Bishop Kopacz explained that “words are not going to stop it,” but “action at least has a chance of stepping into the breach and making a difference, again, not terroristic actions, but actions that do no harm to people but yet make a powerful statement, as has been done here.” He stated, “That that kind of breaking of the law, again, nonviolent resistance to what is perceived as evil, to what is believed to be evil, is ... very justified.”

The Kings Bay 7 will appear in court in January for final sentencing.

As Pope Francis moves to include the immorality of “use” or “possession” of nuclear weapons into Catholic catechism, will these seven American Catholics become religious prisoners of conscience?
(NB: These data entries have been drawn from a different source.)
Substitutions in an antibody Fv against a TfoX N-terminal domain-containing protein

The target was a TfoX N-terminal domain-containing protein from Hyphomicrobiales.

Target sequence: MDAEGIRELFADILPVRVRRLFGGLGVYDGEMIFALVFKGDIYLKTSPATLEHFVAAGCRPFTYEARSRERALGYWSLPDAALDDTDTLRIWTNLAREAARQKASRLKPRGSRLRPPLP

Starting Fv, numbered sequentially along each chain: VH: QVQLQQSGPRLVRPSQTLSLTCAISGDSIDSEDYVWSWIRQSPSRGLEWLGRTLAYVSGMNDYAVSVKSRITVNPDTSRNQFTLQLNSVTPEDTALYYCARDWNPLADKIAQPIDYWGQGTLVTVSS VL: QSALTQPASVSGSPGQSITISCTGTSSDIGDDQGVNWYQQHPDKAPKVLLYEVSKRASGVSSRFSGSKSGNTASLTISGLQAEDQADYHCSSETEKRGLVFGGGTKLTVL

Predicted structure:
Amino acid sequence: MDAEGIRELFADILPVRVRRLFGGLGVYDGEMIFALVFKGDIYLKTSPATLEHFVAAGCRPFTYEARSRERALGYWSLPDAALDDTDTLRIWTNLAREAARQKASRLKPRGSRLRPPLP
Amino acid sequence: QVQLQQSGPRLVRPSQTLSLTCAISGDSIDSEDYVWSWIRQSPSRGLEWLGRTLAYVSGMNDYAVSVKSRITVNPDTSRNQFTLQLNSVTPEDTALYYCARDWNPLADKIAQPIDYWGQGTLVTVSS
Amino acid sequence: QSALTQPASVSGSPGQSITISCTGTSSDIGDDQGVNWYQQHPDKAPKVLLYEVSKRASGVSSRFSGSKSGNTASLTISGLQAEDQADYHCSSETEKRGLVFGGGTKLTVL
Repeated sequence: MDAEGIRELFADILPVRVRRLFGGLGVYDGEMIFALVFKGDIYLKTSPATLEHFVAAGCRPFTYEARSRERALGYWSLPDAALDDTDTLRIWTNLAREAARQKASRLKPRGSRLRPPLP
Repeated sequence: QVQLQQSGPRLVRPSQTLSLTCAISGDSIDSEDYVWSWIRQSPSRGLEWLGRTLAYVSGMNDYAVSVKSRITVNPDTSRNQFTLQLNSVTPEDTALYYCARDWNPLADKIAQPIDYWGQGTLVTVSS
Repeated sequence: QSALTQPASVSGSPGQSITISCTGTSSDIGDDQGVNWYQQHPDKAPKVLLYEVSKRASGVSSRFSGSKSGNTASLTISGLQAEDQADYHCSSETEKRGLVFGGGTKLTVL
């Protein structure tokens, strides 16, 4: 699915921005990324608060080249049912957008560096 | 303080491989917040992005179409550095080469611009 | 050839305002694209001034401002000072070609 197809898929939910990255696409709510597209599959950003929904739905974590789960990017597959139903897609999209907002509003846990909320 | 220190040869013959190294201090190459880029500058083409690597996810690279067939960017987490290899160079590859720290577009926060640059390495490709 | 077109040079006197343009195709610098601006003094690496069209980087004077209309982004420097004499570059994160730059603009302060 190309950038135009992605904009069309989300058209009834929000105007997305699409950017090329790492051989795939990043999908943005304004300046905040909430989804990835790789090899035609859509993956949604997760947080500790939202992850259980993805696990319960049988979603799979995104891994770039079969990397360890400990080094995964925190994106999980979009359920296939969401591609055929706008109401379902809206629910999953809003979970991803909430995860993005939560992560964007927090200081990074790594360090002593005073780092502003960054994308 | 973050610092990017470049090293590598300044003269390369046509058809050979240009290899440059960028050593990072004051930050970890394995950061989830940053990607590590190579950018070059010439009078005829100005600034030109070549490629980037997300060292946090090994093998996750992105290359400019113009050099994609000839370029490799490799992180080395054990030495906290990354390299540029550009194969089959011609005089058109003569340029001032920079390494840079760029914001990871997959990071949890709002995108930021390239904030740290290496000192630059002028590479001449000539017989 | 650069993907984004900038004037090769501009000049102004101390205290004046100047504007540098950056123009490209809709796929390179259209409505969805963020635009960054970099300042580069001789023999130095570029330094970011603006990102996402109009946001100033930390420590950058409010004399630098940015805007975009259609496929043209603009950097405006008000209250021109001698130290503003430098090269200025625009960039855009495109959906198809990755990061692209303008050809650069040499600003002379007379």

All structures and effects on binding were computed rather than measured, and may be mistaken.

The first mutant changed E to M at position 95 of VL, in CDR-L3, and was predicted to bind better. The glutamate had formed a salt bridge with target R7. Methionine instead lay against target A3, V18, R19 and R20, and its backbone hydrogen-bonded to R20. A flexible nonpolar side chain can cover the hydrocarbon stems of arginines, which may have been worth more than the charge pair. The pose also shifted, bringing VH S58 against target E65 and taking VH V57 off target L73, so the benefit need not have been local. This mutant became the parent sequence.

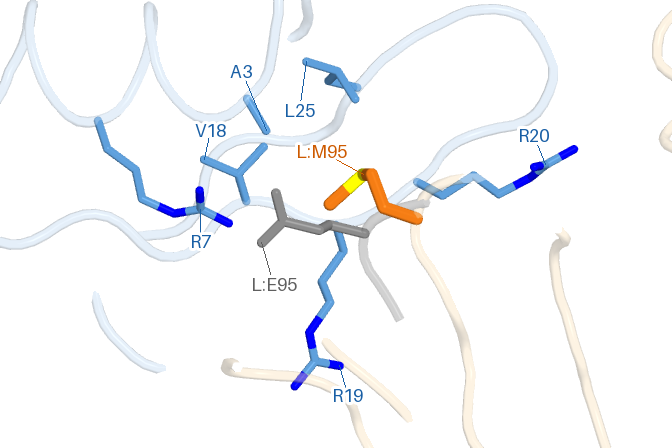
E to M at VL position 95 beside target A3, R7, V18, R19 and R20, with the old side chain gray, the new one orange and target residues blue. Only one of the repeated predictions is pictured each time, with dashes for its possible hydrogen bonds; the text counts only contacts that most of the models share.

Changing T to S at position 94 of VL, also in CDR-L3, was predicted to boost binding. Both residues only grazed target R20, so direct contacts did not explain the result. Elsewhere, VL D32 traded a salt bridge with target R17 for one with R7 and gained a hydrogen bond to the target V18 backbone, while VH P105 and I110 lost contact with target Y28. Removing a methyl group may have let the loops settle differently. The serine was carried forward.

The U.S. Commission on International Religious Freedom defines religious prisoners of conscience as individuals who are “imprisoned, detained, under house arrest or disappeared for their religious beliefs, non-belief, identity, activity and/or advocacy for freedom of religion or belief or related rights, provided that they have not used or advocated violence.”

The Commission’s focus is defending religious freedom around the world as part of U.S. foreign policy.

The issue is trickier at home, especially when the courts pit “religious freedom” against “national security.”

If the Kings Bay 7 do not have their sentences suspended in January, then could they become Religious Prisoners of Conscience, as defined by the Commission, in the United States?